• **Instructions for the task**:
Scan the material for the string "lasting" and copy out every line in which it occurs.

[[ Information supplied, beginning ]]

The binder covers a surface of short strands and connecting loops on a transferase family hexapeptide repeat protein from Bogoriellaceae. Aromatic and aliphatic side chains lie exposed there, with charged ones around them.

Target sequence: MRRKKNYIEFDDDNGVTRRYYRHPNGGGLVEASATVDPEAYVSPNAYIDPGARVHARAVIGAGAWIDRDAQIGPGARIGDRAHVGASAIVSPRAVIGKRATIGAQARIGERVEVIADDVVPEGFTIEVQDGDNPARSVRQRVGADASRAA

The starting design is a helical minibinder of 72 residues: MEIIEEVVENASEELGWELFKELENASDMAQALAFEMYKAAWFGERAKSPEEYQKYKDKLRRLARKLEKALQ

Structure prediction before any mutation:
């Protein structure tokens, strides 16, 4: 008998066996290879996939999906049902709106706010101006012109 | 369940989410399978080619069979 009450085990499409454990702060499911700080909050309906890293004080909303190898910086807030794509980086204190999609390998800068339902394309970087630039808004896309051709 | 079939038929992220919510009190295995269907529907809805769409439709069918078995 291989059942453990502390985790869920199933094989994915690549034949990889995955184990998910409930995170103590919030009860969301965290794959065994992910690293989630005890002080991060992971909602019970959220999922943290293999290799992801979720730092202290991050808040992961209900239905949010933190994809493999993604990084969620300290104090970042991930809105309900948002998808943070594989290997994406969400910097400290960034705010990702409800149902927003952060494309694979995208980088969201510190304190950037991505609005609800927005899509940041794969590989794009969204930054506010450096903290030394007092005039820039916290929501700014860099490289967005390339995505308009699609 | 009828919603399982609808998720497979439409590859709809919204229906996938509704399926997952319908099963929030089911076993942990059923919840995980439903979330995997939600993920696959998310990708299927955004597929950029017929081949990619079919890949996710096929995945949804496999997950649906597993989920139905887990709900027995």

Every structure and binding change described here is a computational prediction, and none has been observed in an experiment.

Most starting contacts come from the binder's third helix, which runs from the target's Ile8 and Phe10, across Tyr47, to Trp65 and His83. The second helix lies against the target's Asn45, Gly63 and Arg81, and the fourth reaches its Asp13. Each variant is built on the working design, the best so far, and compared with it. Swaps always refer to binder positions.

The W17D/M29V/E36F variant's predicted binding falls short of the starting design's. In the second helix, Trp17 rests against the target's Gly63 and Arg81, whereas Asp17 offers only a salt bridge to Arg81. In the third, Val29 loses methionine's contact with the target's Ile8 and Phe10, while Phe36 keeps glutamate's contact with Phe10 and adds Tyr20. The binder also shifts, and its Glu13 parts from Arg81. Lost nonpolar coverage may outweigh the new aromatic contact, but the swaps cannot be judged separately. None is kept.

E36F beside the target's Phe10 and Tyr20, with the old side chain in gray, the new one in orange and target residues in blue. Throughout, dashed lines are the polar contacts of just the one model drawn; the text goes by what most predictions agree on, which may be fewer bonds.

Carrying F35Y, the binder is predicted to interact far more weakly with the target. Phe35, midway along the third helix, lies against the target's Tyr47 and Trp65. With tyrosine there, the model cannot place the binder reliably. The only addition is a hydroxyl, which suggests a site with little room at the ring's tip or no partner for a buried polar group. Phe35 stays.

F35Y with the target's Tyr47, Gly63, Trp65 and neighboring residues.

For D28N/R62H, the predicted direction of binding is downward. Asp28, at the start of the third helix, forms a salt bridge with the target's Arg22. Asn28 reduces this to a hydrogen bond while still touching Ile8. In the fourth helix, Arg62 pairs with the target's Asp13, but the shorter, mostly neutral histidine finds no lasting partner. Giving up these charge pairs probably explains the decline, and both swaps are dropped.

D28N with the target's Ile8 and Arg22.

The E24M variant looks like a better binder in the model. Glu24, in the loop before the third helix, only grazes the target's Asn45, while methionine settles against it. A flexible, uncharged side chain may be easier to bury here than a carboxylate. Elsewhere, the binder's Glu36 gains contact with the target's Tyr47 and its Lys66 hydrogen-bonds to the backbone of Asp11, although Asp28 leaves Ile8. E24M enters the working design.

[[ Information supplied, end ]]
[[ Information supplied, beginning ]]

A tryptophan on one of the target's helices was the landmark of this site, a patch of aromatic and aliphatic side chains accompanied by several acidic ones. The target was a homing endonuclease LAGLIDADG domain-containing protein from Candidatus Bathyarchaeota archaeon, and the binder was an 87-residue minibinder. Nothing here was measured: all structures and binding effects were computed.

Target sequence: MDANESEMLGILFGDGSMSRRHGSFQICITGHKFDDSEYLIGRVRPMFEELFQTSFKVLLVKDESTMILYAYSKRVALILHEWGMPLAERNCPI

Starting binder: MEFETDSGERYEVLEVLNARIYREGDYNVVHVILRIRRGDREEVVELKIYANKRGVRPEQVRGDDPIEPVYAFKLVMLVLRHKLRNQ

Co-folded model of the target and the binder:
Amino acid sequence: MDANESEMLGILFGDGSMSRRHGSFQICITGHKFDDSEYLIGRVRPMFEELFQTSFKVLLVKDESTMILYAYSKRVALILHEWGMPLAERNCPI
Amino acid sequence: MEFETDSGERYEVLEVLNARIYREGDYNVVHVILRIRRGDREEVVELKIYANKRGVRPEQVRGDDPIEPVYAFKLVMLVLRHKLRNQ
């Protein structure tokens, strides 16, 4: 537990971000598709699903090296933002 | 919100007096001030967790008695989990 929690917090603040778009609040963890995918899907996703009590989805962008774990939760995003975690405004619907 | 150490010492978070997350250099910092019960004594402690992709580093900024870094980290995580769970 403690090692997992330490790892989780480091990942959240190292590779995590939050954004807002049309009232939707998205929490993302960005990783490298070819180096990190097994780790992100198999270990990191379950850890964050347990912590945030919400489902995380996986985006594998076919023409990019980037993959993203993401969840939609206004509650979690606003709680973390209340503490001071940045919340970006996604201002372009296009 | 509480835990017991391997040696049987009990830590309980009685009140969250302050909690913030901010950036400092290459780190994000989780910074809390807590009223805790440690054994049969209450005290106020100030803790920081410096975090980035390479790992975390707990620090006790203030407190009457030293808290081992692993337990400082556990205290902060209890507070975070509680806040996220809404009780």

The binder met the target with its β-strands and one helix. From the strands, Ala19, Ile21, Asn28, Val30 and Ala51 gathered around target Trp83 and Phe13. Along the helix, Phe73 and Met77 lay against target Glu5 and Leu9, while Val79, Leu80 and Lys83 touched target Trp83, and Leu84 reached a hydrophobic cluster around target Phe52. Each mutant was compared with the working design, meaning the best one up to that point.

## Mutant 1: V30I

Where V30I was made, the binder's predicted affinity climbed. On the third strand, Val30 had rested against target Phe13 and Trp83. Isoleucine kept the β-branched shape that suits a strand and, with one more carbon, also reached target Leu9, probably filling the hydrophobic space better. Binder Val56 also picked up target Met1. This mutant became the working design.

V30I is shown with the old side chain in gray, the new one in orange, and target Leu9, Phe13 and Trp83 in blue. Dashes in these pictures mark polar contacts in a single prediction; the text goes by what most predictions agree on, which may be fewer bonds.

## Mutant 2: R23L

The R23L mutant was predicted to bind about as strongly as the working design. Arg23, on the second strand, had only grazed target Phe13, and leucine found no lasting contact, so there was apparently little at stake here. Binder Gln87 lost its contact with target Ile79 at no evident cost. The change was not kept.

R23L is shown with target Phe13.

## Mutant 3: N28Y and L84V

[[ Information supplied, end ]]

• **Exercise response**:
For D28N/R62H, the predicted direction of binding is downward. Asp28, at the start of the third helix, forms a salt bridge with the target's Arg22. Asn28 reduces this to a hydrogen bond while still touching Ile8. In the fourth helix, Arg62 pairs with the target's Asp13, but the shorter, mostly neutral histidine finds no lasting partner. Giving up these charge pairs probably explains the decline, and both swaps are dropped.
The R23L mutant was predicted to bind about as strongly as the working design. Arg23, on the second strand, had only grazed target Phe13, and leucine found no lasting contact, so there was apparently little at stake here. Binder Gln87 lost its contact with target Ile79 at no evident cost. The change was not kept.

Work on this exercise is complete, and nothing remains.